### Entries shown

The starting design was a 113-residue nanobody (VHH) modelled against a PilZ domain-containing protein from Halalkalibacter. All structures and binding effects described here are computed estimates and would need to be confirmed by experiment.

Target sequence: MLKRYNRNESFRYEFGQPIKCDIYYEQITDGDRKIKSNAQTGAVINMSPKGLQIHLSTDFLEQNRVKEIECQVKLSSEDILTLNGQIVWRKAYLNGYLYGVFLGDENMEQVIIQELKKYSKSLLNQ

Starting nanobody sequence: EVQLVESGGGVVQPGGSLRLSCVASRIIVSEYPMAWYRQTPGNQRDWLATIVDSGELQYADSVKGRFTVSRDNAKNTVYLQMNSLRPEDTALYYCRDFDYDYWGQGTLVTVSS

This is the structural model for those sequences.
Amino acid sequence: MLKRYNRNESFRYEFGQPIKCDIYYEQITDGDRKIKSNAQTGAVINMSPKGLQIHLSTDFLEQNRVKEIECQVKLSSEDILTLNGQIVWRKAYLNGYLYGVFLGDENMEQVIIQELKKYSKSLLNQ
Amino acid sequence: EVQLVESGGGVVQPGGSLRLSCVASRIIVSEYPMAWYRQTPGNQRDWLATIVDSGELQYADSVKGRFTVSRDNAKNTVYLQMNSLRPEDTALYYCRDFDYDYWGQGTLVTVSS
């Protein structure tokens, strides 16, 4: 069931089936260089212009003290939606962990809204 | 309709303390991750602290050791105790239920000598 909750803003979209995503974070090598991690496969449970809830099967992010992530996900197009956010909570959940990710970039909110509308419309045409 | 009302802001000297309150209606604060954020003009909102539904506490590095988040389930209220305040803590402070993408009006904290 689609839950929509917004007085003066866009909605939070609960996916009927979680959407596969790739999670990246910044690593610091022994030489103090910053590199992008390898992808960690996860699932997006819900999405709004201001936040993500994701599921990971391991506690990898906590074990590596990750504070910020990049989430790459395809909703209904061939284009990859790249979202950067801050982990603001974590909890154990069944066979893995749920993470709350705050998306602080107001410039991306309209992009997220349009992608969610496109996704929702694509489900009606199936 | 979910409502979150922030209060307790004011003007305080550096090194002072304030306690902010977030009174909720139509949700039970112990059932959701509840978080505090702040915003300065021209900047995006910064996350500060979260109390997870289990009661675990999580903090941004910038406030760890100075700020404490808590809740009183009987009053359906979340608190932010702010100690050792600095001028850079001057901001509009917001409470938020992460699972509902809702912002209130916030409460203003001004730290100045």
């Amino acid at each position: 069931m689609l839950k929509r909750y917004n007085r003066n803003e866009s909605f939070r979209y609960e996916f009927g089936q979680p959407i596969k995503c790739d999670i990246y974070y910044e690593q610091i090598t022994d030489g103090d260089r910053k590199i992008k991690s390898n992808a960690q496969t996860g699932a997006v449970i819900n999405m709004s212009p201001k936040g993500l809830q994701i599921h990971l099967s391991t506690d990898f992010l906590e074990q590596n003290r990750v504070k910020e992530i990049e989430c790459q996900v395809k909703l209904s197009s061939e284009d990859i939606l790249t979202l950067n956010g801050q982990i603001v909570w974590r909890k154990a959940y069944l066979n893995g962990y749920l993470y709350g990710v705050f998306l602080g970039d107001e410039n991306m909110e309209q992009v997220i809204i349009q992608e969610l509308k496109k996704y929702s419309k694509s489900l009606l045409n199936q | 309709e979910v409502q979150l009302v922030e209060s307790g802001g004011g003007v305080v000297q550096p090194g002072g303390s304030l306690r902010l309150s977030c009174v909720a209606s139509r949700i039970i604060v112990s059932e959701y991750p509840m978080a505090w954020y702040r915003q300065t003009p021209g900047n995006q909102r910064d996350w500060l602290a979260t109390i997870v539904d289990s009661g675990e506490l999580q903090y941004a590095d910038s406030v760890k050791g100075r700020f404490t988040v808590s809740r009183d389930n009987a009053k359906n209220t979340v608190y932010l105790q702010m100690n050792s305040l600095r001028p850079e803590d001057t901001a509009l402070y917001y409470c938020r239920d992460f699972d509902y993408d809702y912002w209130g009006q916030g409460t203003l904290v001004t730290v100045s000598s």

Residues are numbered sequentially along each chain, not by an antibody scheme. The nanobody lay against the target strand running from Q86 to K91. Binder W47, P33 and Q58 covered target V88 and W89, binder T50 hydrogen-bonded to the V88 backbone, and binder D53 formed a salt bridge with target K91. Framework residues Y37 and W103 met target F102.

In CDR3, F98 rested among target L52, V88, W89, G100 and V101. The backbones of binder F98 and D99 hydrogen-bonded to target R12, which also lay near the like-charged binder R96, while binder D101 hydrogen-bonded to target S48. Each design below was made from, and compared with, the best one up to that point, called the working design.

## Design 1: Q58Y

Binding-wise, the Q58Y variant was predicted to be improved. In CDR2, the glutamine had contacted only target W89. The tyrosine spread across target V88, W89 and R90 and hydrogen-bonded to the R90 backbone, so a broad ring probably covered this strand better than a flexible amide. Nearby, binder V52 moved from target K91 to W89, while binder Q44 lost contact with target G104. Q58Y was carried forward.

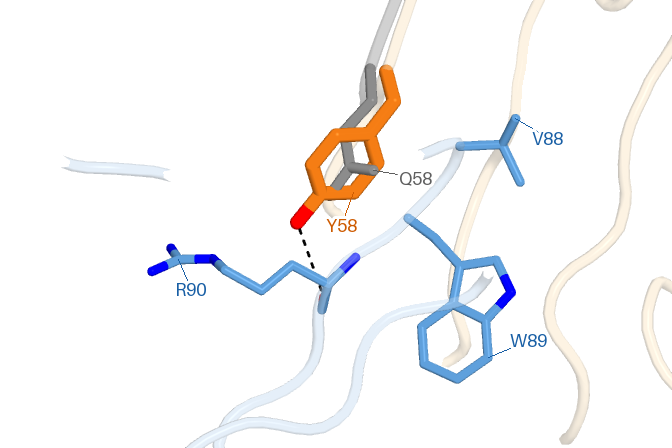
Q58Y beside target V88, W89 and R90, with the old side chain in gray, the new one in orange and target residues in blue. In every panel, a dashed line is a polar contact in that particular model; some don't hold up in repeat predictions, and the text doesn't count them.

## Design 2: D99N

### Task objective
Starting at the line that contains "Q58Y beside target", quote each remaining line of the entries above, unchanged.

### Solution
Q58Y beside target V88, W89 and R90, with the old side chain in gray, the new one in orange and target residues in blue. In every panel, a dashed line is a polar contact in that particular model; some don't hold up in repeat predictions, and the text doesn't count them.

## Design 2: D99N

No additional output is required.